A recent update by Google, known as the ‘Panda Update’, has caused a lot of discussion and debate on SEO forums and blogs about what it all means, and how it will affect rankings. However, the fact of the matter is that Google makes updates to its ranking algorithm many times each day (more times than we have coffee in fact, and that’s a lot) so focussing on one specific update may seem a fool’s errand.
Yes, the Panda Update caused a lot of websites to increase in rankings, and a lot of websites to dip in rankings – but those websites that were doing SEO the right way will have benefited from the update, not suffered as a result of it.
Allow me to explain
Only this last week I heard someone say that their SEO company had told them that SEO was 90% links. This made my heart sink. While yes, links are important they are by no means the be all and end all of search engine optimisation. They are certainly not 90% of an SEO strategy, not even close – and Google’s recent update has enforced this fact. In Google’s recent update, many websites that have been used by most SEO companies for link building, such as article submission sites like Ezine Articles, have seen their rankings taking a considerable dent. Consequently, their traffic has also waned and their value as a link for a client’s rankings has dipped.
Some SEO companies have now completely stopped using such websites as link building tools for their clients. There’s nothing inherently wrong with using sites such as these for SEO, but there are other ways that, perhaps, represent a better use of one’s time – but then the same could be said for the whole link building game.
Link Attraction over Link Building
While the standard link building methods of using directory submission websites, article submission sites, PR submissions and other such processes may have lost a little of their sparkle over the last few months, they were never in the same league as the method known as ‘attracting links’ in the first place. By utilising content (listen up those who believe that links are 90% of SEO, this is gold) a website can build the sort of links that it could never, ever amass by standard link building, renting, bartering or buying techniques. Websites such as the BBC, The Guardian, the Telegraph and other pillars of newsworthiness wouldn’t enter into ‘link exchanges’ or ‘rented links’ like common chumps – but they would link to websites that were relevant to stories they were featuring, if the website in question were a relevant, authoritative resource on the subject. This standing in the Internet community can only come about, naturally, through content – not through link building.
Breaking it down
Putting it in simple terms, because there will be some people who need this, SEO tells Google what your website is about, links tell Google your website is popular but it’s content, and content alone, that gives Google a reason to rank your website in the first place.
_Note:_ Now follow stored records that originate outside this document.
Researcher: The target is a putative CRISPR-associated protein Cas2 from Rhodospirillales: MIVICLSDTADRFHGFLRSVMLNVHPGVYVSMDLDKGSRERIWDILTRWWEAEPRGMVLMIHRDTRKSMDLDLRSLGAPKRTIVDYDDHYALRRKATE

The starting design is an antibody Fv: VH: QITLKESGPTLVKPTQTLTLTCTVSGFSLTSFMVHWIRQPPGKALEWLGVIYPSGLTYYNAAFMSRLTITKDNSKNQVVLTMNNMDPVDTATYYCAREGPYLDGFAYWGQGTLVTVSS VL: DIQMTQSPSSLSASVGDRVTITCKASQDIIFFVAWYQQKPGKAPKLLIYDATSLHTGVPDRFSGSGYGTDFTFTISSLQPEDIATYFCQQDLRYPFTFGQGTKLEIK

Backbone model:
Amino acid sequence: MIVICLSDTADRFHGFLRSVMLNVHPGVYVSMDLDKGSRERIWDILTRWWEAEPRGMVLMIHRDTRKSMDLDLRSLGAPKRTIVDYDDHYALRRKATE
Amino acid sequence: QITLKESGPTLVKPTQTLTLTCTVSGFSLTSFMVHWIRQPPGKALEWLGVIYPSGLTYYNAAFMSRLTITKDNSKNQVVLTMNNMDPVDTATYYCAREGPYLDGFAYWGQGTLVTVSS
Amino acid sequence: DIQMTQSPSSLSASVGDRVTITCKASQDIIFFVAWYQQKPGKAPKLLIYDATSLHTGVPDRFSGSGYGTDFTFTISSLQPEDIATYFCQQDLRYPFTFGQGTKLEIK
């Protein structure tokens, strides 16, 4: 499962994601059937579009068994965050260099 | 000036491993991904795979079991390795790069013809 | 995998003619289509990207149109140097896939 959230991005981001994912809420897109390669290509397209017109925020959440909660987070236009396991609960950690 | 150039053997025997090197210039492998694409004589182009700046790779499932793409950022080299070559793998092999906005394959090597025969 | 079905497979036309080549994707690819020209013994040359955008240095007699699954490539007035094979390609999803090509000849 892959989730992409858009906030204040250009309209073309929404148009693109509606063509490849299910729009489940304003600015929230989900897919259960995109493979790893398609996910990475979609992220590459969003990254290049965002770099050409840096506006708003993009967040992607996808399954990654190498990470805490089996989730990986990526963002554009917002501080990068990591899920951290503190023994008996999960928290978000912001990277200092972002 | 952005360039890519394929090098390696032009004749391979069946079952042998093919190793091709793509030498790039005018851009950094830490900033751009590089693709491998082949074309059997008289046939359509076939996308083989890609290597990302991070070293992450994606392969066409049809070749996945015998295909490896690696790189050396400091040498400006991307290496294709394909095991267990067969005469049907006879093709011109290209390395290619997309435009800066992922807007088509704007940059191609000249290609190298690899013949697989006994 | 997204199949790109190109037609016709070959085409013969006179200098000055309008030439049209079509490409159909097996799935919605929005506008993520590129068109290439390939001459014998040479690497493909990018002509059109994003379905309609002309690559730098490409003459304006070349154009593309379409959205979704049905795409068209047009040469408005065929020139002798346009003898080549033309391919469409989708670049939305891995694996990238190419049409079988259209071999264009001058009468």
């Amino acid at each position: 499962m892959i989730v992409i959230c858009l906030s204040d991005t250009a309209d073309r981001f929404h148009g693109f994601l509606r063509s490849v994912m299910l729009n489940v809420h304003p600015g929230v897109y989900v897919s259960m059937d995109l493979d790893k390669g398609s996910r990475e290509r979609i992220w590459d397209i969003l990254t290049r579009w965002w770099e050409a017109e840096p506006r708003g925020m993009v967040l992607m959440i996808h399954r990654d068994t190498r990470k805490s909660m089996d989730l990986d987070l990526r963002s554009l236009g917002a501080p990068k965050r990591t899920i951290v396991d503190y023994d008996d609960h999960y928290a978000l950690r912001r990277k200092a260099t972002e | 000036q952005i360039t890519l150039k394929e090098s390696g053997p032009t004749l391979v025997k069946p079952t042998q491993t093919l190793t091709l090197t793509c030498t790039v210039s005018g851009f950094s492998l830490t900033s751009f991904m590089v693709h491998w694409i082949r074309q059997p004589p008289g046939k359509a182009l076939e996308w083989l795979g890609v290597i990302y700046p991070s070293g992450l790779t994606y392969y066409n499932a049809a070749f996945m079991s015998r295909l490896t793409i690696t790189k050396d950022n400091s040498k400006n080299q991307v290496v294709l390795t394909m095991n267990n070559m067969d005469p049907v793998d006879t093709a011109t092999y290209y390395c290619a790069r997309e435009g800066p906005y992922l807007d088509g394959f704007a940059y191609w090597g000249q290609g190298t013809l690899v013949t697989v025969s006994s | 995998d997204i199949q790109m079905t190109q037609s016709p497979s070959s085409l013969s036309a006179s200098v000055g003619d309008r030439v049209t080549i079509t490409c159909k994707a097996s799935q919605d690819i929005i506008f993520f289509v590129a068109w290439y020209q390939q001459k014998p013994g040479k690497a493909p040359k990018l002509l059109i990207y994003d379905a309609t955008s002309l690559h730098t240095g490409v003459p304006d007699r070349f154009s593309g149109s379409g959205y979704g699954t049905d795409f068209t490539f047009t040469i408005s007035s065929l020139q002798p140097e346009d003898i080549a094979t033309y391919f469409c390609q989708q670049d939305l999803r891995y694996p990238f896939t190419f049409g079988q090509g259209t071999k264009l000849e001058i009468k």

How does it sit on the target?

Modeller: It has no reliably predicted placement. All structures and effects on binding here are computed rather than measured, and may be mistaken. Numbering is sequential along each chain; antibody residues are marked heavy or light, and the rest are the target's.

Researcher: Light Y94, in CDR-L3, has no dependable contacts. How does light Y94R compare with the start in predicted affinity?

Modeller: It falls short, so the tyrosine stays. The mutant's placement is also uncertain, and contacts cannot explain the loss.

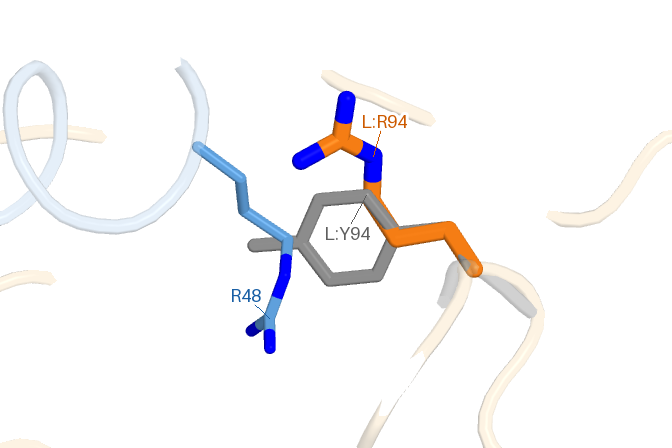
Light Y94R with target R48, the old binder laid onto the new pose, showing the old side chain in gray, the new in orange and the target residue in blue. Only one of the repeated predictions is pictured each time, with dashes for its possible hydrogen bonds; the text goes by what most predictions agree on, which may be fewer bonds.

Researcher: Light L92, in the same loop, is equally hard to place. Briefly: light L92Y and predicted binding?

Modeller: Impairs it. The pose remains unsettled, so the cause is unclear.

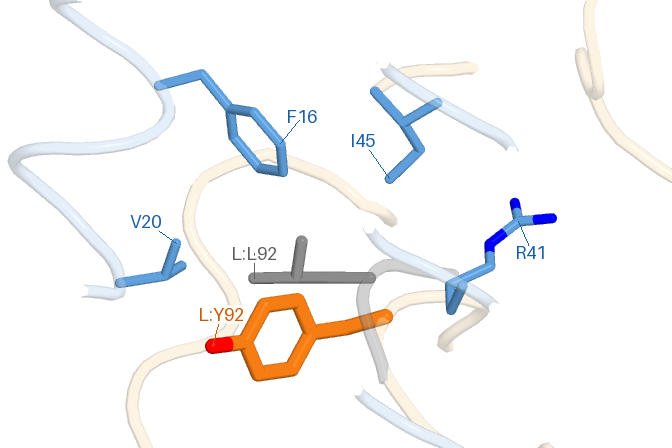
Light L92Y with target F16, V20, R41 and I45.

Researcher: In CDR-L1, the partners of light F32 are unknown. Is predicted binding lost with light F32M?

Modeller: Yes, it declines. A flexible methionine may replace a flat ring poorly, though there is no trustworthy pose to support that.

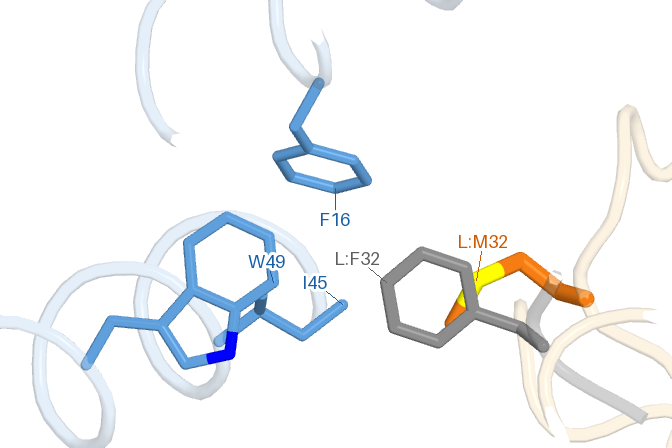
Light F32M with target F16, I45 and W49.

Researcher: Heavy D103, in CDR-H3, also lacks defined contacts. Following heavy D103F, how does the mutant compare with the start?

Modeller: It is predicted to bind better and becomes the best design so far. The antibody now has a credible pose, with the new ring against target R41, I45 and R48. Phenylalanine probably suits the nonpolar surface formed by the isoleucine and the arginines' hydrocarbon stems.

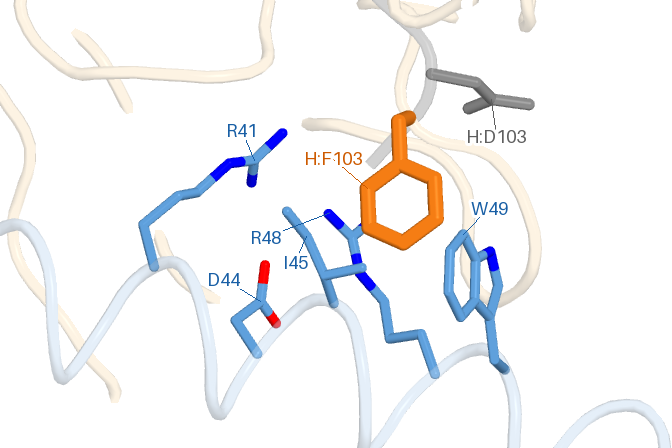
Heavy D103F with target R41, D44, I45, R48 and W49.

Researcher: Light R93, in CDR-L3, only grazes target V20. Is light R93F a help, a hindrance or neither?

While some SEO companies have been running around like headless pandas over the last few months, re-evaluating their SEO strategies and fending off client complaints about dips in rankings, those SEO companies who based their SEO strategy around the provision of content will have reaped the rewards of yet another Google Update that has gone their way.
It’s not rocket science really. If you give Google what it wants to find, Google will rank your website accordingly.